======== Data shown ========
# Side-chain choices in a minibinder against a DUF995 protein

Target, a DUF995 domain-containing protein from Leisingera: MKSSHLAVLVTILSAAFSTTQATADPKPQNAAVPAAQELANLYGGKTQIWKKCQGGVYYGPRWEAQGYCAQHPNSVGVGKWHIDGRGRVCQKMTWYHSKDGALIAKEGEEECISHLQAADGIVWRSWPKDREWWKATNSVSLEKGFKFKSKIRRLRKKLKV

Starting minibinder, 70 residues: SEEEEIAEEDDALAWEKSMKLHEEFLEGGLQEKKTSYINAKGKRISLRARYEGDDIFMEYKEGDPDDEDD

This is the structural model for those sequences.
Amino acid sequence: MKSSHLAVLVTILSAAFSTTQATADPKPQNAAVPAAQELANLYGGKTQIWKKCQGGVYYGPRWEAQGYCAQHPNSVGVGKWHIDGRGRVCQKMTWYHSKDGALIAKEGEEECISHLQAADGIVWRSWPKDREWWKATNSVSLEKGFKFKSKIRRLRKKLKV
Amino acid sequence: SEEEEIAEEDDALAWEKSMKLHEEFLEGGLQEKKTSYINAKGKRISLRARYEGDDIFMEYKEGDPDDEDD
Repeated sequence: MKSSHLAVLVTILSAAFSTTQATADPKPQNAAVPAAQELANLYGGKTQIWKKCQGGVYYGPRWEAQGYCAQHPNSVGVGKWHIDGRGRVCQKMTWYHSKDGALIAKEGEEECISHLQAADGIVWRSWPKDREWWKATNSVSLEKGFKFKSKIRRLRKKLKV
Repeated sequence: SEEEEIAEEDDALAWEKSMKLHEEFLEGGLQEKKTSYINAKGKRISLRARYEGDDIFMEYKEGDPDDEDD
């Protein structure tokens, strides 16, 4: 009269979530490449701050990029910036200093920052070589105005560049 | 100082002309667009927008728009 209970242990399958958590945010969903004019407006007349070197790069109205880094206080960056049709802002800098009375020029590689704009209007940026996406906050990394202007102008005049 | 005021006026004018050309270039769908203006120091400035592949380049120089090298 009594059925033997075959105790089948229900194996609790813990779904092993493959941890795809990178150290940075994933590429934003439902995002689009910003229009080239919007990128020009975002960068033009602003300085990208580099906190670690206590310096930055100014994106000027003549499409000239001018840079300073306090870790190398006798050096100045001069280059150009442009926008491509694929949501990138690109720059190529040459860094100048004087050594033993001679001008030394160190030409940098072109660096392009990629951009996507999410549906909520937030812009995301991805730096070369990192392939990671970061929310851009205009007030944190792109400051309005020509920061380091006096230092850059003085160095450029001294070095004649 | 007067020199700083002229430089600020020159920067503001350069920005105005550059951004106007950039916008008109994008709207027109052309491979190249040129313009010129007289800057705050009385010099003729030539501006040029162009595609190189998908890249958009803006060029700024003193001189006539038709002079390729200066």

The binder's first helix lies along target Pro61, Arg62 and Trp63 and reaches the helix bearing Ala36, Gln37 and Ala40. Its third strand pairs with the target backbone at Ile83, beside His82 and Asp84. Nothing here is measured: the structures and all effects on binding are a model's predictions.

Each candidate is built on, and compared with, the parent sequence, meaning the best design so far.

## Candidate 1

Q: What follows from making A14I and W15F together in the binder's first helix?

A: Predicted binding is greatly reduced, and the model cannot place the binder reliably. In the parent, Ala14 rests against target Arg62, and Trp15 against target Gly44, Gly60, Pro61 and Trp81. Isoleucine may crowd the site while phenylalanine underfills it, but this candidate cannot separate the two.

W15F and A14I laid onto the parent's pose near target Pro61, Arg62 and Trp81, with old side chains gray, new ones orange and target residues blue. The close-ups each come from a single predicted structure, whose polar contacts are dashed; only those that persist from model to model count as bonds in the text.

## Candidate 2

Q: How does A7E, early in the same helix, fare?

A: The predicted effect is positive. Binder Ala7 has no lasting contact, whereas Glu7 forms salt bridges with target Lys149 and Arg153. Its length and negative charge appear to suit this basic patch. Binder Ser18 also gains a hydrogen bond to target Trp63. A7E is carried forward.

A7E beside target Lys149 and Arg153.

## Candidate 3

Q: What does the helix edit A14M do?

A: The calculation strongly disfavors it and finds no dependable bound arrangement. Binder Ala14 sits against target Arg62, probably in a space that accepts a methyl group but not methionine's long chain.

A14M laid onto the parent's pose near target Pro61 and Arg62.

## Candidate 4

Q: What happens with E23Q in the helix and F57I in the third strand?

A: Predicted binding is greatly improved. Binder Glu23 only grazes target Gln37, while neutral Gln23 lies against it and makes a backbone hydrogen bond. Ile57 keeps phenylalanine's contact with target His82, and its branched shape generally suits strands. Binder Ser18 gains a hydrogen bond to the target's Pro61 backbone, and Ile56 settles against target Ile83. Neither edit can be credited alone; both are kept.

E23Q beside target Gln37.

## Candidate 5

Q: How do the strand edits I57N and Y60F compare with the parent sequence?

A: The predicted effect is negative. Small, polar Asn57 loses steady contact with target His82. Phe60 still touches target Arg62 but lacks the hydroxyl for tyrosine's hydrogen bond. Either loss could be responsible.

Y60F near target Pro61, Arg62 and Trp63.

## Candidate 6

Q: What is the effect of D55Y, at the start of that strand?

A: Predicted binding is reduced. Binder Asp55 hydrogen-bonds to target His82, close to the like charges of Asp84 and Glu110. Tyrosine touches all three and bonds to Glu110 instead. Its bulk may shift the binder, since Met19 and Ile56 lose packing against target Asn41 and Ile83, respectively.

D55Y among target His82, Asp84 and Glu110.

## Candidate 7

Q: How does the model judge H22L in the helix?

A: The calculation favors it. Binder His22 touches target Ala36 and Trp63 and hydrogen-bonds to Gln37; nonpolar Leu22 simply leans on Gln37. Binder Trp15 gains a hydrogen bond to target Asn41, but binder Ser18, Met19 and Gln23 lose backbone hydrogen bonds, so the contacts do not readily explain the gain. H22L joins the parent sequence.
========
======== Data shown ========
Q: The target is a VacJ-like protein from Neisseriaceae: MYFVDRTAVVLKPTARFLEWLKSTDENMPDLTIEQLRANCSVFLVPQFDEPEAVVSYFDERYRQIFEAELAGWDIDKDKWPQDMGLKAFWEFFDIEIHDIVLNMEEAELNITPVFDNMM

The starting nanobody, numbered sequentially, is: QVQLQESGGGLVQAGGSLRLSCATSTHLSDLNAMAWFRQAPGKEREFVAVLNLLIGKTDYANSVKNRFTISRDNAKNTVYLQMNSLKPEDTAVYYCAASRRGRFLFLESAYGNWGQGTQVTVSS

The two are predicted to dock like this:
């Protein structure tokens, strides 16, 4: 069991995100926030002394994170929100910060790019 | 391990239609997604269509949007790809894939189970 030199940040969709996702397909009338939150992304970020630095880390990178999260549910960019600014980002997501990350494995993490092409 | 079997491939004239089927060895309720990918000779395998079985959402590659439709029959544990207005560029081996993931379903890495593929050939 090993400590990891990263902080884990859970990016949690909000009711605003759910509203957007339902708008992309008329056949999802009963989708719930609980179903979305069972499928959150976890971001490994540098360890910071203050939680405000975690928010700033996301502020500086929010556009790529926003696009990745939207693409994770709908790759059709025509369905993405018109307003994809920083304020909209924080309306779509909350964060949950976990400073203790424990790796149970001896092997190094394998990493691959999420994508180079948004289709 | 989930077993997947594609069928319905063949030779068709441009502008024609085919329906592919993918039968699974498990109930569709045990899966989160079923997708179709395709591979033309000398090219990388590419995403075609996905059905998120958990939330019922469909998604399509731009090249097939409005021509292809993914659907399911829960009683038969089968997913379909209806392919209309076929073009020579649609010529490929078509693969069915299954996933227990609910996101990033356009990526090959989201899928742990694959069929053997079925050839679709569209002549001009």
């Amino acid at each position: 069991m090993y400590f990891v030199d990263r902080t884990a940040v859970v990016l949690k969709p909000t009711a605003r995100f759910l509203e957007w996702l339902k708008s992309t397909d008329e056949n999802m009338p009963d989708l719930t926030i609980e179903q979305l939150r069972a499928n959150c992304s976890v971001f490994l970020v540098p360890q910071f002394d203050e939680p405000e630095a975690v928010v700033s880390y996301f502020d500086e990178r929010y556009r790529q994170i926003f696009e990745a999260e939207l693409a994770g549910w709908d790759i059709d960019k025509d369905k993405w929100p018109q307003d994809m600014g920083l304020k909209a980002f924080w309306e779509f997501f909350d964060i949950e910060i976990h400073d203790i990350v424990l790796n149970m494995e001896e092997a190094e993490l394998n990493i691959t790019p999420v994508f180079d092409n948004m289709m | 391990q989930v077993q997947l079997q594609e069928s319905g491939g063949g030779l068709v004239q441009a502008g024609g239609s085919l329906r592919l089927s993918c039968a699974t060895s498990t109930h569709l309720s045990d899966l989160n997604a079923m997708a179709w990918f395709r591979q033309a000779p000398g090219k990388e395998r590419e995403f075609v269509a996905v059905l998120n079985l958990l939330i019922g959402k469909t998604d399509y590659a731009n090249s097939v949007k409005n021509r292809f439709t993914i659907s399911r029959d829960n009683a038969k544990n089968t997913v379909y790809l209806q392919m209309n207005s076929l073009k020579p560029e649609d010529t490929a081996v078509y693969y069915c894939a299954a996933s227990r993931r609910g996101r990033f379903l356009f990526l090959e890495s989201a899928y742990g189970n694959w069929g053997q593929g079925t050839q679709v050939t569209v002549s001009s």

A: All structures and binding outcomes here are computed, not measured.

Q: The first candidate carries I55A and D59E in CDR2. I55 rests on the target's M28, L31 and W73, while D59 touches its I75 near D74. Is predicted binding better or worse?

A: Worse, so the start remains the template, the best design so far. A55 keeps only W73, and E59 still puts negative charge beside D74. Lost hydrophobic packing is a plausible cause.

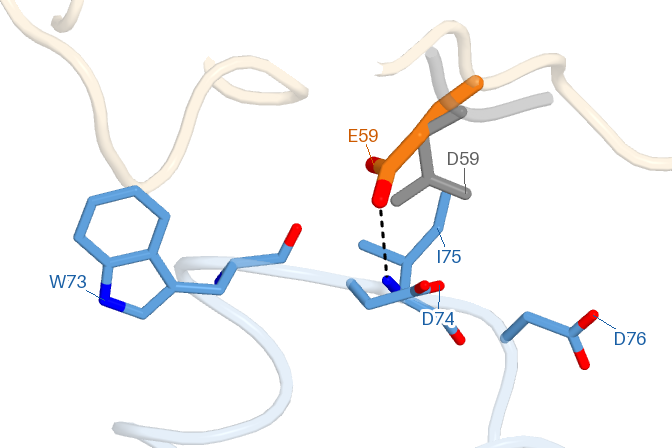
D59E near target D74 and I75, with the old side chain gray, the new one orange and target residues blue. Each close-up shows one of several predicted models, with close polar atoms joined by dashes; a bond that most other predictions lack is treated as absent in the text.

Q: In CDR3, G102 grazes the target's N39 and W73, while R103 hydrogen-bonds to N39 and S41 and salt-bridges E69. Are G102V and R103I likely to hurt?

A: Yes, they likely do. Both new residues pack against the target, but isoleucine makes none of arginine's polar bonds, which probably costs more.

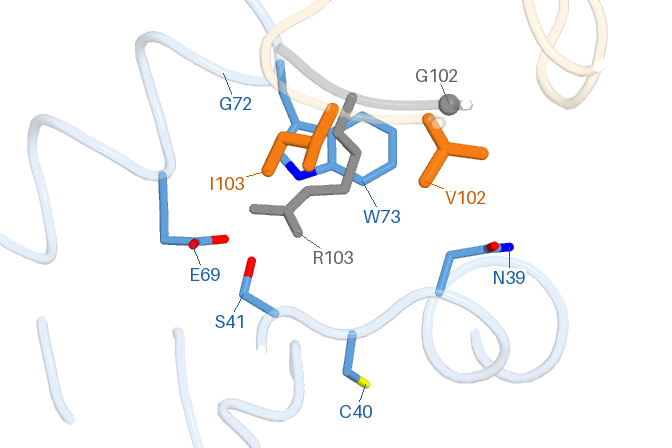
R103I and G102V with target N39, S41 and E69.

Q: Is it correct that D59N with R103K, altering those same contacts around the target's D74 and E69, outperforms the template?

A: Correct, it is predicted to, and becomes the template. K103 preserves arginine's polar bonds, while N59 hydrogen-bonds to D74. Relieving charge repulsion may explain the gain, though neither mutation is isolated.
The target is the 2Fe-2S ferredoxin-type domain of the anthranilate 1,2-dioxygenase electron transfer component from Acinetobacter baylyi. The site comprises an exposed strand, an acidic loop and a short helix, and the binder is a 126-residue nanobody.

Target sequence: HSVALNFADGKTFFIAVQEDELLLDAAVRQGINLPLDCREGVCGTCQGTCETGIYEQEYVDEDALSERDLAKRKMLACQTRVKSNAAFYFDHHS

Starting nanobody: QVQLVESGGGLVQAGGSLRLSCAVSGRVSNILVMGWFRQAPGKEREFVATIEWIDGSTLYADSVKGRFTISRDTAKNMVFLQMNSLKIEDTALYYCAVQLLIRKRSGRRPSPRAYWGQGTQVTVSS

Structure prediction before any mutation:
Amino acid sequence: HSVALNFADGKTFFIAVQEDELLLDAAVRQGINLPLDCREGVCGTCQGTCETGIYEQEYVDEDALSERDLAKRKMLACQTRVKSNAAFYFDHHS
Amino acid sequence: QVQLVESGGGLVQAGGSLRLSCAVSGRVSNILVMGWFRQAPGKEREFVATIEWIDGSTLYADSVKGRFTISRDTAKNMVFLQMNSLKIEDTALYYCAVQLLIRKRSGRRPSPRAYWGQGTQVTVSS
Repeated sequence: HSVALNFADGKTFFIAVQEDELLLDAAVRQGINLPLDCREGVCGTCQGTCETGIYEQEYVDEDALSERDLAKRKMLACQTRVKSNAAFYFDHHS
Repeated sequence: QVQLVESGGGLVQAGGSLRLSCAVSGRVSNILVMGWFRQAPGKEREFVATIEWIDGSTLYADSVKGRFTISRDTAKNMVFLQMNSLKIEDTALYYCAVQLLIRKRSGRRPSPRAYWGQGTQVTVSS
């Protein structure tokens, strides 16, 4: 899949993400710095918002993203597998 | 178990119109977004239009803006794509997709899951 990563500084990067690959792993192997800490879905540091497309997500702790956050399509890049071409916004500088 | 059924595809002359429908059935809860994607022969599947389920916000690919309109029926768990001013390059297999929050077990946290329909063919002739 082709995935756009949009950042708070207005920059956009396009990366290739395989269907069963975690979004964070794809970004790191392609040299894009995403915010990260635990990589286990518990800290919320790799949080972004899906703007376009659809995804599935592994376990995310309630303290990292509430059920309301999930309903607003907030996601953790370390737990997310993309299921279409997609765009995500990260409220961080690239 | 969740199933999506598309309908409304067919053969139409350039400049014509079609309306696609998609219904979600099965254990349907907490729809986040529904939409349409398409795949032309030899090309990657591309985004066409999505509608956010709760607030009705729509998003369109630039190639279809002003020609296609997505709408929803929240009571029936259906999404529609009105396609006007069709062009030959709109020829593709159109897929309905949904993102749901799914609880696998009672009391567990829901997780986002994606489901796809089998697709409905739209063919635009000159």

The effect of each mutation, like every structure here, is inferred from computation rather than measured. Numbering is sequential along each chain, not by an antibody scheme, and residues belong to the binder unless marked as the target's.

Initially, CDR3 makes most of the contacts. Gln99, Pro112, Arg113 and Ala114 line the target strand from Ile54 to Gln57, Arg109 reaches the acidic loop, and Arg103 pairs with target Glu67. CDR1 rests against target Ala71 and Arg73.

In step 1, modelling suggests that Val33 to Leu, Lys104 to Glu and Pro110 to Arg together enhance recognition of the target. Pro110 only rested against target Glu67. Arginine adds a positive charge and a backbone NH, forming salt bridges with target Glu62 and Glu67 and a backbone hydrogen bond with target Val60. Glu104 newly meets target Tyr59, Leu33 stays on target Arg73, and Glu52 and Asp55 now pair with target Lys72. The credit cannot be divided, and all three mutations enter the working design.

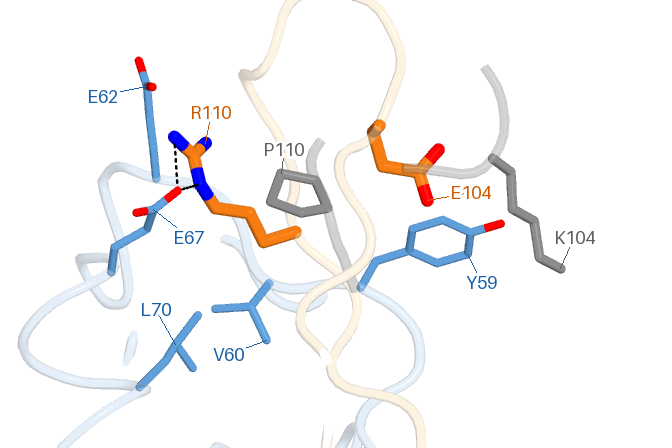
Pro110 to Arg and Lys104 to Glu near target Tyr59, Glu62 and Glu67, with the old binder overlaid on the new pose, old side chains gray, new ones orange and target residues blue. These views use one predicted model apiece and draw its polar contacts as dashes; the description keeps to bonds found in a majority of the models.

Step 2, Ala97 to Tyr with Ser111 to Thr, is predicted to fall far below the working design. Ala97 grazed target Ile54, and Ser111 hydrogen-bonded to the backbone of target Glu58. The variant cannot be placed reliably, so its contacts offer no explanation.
========
→ Action item
Please copy, exactly and with nothing else, the lines above beginning at the line that has "Q: How does A7E, early" and ending with the line that has "## Candidate 7".

→ Exercise output
Q: How does A7E, early in the same helix, fare?

A: The predicted effect is positive. Binder Ala7 has no lasting contact, whereas Glu7 forms salt bridges with target Lys149 and Arg153. Its length and negative charge appear to suit this basic patch. Binder Ser18 also gains a hydrogen bond to target Trp63. A7E is carried forward.

A7E beside target Lys149 and Arg153.

## Candidate 3

Q: What does the helix edit A14M do?

A: The calculation strongly disfavors it and finds no dependable bound arrangement. Binder Ala14 sits against target Arg62, probably in a space that accepts a methyl group but not methionine's long chain.

A14M laid onto the parent's pose near target Pro61 and Arg62.

## Candidate 4

Q: What happens with E23Q in the helix and F57I in the third strand?

A: Predicted binding is greatly improved. Binder Glu23 only grazes target Gln37, while neutral Gln23 lies against it and makes a backbone hydrogen bond. Ile57 keeps phenylalanine's contact with target His82, and its branched shape generally suits strands. Binder Ser18 gains a hydrogen bond to the target's Pro61 backbone, and Ile56 settles against target Ile83. Neither edit can be credited alone; both are kept.

E23Q beside target Gln37.

## Candidate 5

Q: How do the strand edits I57N and Y60F compare with the parent sequence?

A: The predicted effect is negative. Small, polar Asn57 loses steady contact with target His82. Phe60 still touches target Arg62 but lacks the hydroxyl for tyrosine's hydrogen bond. Either loss could be responsible.

Y60F near target Pro61, Arg62 and Trp63.

## Candidate 6

Q: What is the effect of D55Y, at the start of that strand?

A: Predicted binding is reduced. Binder Asp55 hydrogen-bonds to target His82, close to the like charges of Asp84 and Glu110. Tyrosine touches all three and bonds to Glu110 instead. Its bulk may shift the binder, since Met19 and Ile56 lose packing against target Asn41 and Ile83, respectively.

D55Y among target His82, Asp84 and Glu110.

## Candidate 7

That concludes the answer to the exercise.